- **Requirement**: Only lines with the string "nanobody" matter here; gather them from the material below.

- **Input records**:
.....
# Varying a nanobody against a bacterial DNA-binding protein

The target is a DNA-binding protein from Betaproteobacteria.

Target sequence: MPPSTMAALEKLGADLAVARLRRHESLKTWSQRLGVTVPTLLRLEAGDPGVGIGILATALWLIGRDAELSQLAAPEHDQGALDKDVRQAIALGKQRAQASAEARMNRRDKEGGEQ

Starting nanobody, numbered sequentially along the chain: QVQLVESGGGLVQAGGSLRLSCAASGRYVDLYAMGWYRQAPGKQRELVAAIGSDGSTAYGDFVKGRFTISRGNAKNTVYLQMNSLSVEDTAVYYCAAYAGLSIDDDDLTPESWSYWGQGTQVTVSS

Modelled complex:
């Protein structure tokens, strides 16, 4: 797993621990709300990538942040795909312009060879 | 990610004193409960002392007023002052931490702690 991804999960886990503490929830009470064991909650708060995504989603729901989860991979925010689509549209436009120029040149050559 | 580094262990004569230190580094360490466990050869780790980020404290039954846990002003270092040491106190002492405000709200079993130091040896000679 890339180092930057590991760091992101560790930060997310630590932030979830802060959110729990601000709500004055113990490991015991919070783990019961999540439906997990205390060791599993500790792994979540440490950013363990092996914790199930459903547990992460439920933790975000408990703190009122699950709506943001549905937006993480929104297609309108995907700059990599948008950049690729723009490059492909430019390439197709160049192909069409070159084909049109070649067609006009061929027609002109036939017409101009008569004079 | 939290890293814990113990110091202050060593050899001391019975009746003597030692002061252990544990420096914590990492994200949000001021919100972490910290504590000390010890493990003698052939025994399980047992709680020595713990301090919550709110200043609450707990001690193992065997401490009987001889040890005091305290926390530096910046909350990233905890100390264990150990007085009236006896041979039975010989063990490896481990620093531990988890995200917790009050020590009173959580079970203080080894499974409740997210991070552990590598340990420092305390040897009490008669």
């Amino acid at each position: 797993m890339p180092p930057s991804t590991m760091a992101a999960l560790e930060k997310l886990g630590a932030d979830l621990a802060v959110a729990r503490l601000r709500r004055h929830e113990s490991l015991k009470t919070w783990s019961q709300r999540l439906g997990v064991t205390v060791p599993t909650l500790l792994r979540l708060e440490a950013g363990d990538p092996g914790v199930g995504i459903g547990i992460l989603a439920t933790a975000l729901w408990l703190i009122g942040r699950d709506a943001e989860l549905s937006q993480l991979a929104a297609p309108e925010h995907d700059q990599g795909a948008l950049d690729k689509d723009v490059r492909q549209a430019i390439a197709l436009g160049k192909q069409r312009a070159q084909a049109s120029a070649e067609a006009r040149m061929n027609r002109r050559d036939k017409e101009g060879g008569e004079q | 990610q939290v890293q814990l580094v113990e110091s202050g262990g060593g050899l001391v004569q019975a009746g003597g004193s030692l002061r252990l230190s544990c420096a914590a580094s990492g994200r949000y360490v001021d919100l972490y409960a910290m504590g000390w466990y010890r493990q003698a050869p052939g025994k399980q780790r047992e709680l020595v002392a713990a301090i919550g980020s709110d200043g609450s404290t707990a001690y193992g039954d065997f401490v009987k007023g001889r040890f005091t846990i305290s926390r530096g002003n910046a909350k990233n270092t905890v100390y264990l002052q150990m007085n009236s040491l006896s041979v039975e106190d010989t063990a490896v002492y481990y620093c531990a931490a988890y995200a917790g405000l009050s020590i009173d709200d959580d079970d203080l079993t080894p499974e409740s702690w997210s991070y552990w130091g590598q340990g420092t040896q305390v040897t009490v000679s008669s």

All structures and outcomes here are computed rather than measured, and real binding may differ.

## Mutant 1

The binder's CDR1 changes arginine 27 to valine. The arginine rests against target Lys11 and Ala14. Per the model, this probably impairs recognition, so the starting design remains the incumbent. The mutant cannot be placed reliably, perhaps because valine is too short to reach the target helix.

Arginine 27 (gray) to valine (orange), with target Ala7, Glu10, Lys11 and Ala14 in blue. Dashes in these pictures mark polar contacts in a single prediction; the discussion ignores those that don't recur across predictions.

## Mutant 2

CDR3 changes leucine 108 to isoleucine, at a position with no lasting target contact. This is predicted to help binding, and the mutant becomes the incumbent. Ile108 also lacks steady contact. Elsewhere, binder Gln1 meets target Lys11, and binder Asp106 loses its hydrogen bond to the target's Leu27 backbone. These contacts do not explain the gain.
.....
- **Answer area**:
# Varying a nanobody against a bacterial DNA-binding protein
Starting nanobody, numbered sequentially along the chain: QVQLVESGGGLVQAGGSLRLSCAASGRYVDLYAMGWYRQAPGKQRELVAAIGSDGSTAYGDFVKGRFTISRGNAKNTVYLQMNSLSVEDTAVYYCAAYAGLSIDDDDLTPESWSYWGQGTQVTVSS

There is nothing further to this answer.